November 18, 2015 Vancouver, BC, Canada: 92 Resources Corp. (NTY–TSXV) (the “Company”) reports it is again conducting due diligence and considering ways to possibly take assignment of certain rights to earn a joint venture interest in mineral claims in Finland, the same property which the Company first described in the Company’s press release dated April 21, 2015.
The Company had initially planned to undergo a 1 for 3 share consolidation of its common shares, issue a total of 10,000,000 post-consolidation common shares and raise working capital to expend on the Finland project. The Company decided not to proceed with these transactions, but is considering other potential ways to structure its participation in the project, which the Company considers may be an excellent target property. With a total number of only 20.3 mil shares issued and outstanding, the Company has determined that it will not undergo any share consolidation in connection with the transaction, and will not issue a majority of its common shares to participate in the project, so any agreement reached after renewed negotiations, if they occur, will be quite different than the terminated LOI terms.
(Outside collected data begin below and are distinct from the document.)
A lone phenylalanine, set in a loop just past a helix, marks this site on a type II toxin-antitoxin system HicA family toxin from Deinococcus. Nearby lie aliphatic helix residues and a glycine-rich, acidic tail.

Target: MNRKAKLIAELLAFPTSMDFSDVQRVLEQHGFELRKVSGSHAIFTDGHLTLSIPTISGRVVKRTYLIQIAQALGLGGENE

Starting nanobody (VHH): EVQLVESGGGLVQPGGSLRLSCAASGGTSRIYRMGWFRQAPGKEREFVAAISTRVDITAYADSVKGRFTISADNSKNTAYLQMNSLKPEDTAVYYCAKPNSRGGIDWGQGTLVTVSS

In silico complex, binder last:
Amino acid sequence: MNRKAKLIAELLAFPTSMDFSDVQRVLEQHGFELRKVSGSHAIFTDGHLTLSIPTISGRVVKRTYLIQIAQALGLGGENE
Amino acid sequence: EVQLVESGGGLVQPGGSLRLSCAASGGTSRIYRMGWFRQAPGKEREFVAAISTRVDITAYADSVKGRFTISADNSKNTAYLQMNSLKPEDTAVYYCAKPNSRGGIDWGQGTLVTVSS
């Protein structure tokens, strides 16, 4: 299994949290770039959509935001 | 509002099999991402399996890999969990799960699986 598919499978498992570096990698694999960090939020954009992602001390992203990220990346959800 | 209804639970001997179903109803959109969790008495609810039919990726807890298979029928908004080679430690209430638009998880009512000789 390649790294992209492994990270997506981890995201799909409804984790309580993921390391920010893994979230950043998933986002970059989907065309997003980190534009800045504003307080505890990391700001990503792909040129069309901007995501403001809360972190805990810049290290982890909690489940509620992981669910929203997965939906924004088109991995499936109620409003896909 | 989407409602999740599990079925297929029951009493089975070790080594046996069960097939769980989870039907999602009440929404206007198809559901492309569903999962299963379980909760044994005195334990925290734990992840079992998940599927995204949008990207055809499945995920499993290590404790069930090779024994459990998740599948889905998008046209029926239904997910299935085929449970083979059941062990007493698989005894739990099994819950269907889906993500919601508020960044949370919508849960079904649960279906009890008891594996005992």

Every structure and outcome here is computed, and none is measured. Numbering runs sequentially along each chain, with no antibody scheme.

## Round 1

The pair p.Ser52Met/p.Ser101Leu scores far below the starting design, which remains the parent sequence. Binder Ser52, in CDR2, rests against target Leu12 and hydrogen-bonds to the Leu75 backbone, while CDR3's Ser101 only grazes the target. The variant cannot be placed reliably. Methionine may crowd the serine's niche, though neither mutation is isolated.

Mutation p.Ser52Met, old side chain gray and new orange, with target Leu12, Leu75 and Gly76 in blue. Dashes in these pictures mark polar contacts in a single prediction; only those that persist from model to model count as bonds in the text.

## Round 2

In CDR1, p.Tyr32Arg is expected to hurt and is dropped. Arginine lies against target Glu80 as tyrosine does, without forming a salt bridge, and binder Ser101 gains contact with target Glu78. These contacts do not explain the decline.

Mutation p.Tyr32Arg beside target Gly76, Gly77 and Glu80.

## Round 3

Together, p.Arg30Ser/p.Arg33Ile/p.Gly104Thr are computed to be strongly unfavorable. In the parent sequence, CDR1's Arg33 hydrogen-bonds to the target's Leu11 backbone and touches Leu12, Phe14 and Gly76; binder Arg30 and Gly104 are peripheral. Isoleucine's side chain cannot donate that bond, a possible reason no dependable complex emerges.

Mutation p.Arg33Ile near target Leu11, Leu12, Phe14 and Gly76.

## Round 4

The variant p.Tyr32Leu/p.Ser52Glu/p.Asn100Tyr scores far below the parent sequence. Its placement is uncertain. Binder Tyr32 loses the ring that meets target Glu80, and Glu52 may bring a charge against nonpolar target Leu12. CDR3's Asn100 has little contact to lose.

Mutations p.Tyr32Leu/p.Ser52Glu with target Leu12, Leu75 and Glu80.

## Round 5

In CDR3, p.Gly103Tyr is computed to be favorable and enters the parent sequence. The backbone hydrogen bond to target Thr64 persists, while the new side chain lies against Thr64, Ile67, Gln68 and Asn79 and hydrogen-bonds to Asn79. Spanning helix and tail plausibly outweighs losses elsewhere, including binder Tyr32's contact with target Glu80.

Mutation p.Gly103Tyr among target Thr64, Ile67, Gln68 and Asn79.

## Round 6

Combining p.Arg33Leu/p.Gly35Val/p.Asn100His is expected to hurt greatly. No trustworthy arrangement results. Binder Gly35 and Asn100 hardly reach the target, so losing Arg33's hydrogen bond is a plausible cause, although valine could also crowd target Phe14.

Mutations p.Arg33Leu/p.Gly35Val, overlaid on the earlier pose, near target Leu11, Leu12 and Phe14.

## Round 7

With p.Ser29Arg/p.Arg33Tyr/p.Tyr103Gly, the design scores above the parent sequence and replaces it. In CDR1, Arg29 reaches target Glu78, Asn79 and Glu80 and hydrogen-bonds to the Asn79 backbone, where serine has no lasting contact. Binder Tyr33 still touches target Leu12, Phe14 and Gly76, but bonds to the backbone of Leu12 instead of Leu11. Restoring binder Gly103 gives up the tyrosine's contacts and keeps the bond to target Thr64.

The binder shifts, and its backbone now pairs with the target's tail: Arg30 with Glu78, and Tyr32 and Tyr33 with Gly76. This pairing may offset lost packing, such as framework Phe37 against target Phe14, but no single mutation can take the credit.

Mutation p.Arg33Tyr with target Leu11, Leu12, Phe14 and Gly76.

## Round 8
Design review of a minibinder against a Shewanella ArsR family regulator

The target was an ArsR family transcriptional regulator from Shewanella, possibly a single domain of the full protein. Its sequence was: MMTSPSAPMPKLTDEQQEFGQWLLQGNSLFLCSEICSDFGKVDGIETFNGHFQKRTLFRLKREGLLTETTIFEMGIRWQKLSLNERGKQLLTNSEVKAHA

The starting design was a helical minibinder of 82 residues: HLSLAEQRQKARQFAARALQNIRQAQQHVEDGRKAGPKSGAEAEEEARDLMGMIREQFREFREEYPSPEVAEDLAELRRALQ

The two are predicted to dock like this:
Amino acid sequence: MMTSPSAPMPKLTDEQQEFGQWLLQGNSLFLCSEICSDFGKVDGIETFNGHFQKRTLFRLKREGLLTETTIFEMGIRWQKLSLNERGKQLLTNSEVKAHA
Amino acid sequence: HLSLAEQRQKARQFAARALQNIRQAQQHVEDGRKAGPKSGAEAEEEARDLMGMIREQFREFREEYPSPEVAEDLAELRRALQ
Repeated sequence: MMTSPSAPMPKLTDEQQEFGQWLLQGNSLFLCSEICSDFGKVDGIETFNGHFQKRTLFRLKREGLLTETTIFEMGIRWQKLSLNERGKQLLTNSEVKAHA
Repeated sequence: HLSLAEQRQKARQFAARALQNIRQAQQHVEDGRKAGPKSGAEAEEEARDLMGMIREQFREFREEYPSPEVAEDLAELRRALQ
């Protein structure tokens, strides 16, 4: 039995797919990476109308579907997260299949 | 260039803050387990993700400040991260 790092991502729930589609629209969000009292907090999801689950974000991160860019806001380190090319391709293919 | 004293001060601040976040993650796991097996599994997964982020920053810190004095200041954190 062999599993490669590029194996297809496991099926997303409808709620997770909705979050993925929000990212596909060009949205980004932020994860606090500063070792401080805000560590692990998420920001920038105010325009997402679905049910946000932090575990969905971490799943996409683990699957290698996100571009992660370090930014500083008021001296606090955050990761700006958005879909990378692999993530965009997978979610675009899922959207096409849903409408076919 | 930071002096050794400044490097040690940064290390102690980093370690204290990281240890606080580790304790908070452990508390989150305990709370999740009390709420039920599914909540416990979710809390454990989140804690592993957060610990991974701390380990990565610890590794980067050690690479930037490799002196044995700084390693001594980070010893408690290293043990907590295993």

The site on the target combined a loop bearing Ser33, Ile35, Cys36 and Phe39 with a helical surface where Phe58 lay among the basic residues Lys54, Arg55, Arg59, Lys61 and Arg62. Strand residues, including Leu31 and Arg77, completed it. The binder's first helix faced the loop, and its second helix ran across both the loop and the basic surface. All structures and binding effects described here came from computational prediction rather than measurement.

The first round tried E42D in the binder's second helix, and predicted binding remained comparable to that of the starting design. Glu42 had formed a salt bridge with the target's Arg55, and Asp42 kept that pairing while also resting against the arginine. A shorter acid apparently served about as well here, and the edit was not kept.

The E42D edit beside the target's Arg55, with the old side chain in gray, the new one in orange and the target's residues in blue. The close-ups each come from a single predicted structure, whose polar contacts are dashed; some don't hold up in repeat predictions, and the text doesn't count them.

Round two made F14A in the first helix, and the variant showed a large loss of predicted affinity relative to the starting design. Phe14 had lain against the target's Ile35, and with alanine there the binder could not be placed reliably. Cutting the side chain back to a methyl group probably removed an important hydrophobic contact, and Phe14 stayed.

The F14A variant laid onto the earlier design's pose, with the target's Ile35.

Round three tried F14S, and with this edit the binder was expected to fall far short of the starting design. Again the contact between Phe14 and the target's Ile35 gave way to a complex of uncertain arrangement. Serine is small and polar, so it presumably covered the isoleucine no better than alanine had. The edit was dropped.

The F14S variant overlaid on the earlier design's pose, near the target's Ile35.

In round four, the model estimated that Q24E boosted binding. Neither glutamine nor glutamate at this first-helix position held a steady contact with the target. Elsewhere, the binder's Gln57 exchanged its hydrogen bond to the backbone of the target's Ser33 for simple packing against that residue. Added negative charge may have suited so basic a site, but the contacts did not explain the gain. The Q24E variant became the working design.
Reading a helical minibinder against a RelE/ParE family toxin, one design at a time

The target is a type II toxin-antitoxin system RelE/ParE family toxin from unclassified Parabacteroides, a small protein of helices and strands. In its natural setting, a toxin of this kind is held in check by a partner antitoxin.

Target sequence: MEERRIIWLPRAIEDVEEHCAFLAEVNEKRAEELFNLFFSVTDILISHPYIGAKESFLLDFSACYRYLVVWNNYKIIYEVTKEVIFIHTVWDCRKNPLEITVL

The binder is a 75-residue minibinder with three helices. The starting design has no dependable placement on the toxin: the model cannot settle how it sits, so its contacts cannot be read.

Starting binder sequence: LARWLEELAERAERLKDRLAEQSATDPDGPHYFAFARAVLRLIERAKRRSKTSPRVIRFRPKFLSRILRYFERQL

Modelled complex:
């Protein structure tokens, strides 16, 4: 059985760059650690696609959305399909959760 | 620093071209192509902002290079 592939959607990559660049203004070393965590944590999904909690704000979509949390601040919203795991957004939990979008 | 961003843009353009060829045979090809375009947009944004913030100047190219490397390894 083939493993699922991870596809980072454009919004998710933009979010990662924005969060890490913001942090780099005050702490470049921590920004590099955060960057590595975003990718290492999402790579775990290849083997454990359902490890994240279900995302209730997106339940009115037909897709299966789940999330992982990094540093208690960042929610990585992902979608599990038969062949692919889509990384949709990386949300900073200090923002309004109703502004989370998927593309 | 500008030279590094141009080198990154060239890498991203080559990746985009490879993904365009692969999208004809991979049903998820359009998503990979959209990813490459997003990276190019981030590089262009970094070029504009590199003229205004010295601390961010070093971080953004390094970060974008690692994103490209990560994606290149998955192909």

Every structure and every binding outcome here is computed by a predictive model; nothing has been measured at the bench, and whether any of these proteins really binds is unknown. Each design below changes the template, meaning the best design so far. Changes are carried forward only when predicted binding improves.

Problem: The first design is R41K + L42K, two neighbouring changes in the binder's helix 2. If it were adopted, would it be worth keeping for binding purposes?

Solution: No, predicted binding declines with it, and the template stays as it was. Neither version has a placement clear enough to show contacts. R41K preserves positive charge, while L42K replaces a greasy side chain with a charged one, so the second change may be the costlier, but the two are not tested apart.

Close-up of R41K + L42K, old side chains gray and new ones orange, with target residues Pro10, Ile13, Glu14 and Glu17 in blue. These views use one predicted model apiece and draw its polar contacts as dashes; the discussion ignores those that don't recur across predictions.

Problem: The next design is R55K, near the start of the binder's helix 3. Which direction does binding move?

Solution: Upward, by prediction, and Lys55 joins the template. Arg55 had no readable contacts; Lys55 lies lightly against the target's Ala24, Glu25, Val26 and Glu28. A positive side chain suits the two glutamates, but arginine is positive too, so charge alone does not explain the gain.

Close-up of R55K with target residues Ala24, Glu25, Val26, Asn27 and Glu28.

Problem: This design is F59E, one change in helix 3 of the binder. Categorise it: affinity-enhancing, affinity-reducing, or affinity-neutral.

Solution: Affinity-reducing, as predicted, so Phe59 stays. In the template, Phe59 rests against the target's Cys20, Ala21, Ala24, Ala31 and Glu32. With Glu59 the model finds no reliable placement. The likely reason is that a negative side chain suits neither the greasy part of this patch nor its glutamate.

The project under due diligence occurs within the Karelian Craton, a terrain that occurs under the majority of Eastern Finland and continues into northwestern Russia. The craton consists of Archean rocks ( 2.5 billion years old), and is one of the largest such cratons in the world. The Karelian Craton is host to the producing multi-Billion-dollar Grib Diamond Mine, located near the city port of Archangel in Russia.
A map and description of the Karelian Craton can be found at: http://iugs.org/33igc/fileshare/filArkivRoot/coco/FieldGuides/No 18 Karelian Craton transect.pdf
The Company is also pleased to re-announce that it has arranged a non-brokered private placement (the “Private Placement”) of up to 6,000,000 units (the “Units”) at a price of $0.05 per Unit to raise gross proceeds of up to $300,000.
Each Unit will consist of one common share of the Company and one half of one transferable share purchase warrant (a “Warrant”). Each whole Warrant will permit the Warrant holder to acquire one additional common share of the Company (a “Warrant Share”) at a price of $0.10 per Warrant Share for a period of two years after closing.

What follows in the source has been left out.